I heard her sigh of relief. She took a sip of tea. The cup rattled.
“I have been looking,” she said. “For a job, I mean. Answering advertisements. Sending out letters. I started as soon as I realized it was ridiculous to think things would change. But you know what times are like. So many need jobs. And without an employer I have no letter of reference, and when someone who might hire me realizes I worked for a crook–”
“No one’s likely to know that unless you tell them. No one knows but the men your boss swindled, and none of them want it known they fell for his bait.”
She digested it for a moment.
“Are you saying the police don’t know what he did?”
“They know, but since no one lodged a complaint, they can’t do anything. Did he have any relatives?”

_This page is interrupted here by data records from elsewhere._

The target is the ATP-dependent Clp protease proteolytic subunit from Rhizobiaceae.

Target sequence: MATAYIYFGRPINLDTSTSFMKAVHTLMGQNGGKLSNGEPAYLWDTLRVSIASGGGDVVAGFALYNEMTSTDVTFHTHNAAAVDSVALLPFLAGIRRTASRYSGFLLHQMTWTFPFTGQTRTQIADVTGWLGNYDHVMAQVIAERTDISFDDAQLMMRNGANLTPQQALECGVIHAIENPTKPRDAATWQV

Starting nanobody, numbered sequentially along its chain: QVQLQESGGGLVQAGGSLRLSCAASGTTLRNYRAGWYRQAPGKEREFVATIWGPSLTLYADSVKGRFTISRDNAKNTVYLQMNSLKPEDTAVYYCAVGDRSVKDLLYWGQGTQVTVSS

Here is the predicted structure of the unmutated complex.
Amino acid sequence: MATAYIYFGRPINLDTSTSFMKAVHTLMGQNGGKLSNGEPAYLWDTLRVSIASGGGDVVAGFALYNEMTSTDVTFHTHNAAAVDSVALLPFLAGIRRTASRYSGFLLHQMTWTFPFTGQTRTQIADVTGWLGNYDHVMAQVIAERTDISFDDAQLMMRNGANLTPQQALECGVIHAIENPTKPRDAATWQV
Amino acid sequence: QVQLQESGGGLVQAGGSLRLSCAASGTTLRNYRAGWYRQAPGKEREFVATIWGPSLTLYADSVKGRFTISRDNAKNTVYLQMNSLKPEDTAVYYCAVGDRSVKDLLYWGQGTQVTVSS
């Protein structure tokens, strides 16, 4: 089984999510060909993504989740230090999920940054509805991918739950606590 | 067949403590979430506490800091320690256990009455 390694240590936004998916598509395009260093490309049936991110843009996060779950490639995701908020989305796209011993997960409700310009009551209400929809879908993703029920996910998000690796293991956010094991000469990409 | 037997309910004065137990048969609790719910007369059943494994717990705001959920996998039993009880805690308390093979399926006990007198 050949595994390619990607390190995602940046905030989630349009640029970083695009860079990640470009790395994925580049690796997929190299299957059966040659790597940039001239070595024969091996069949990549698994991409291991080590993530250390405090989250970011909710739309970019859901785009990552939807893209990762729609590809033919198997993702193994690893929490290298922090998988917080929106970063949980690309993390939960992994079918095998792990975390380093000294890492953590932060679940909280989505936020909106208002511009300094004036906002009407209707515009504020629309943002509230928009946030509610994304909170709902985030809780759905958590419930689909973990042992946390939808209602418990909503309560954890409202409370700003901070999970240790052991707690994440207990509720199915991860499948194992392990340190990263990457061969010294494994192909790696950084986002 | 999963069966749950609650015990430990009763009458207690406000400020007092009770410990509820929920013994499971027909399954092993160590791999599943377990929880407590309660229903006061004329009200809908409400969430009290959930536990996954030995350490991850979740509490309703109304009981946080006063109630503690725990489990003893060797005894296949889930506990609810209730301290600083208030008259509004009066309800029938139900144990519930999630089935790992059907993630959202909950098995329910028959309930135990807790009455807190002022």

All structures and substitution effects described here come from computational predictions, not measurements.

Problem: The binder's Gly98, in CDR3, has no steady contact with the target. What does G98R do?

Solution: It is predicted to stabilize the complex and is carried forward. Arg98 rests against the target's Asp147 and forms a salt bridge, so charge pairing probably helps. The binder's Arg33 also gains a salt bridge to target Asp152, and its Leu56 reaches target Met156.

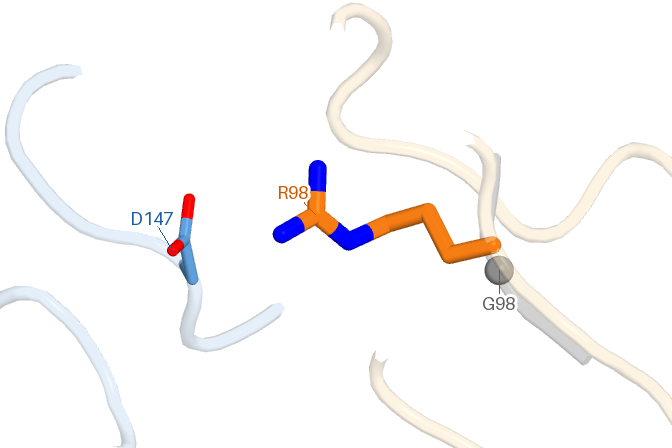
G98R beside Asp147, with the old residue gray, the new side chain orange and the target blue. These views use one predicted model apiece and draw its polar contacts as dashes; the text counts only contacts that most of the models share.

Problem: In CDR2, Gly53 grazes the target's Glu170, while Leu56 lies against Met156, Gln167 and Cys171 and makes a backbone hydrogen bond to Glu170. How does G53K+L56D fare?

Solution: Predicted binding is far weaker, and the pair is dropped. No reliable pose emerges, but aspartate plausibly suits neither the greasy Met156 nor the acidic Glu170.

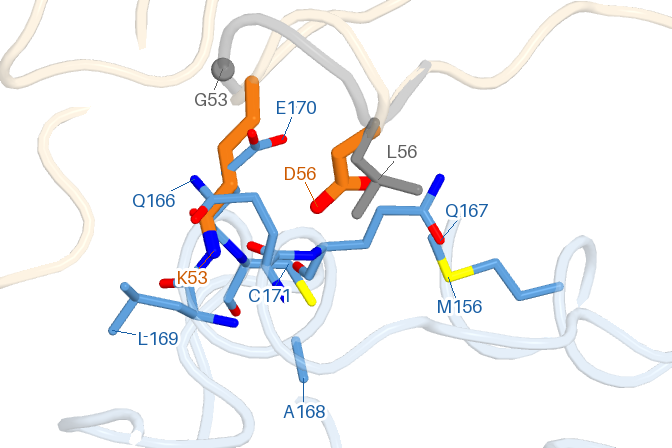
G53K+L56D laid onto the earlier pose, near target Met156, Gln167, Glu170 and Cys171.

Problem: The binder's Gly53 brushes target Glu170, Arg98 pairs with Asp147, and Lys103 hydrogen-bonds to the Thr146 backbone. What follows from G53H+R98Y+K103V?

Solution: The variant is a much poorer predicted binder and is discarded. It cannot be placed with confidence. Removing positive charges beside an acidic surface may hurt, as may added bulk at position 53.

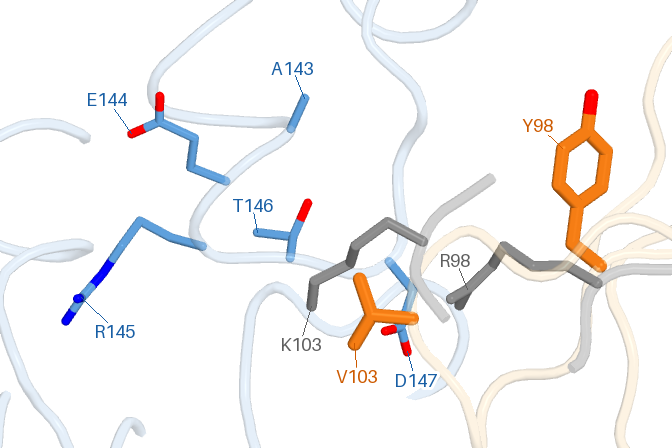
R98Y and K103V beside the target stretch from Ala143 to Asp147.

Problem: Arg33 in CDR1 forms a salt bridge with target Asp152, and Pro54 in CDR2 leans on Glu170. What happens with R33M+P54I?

“A sister in Cleveland. They weren’t very close.”
“Girlfriend?”
“No, I don’t think so. I’m sure he didn’t.” She smiled sadly. “I had hopes last spring. A woman called him here several times. She never gave her name, but he always seemed happy after they talked.”
“You’ve no idea who she was?”
“I’m afraid not. She had the loveliest voice, though. So soft. I didn’t even notice when the calls stopped. They just did, at some point.”
I had more questions she might have answers to, but I’d already put her through plenty. She’d been scared to death about what she’d done, left in a rotten spot and toughing it out on her own. Right now she was probably feeling the utter exhaustion that hits after you’ve survived an ordeal and can finally let down. I’d get more from her in the long run if I went easy now.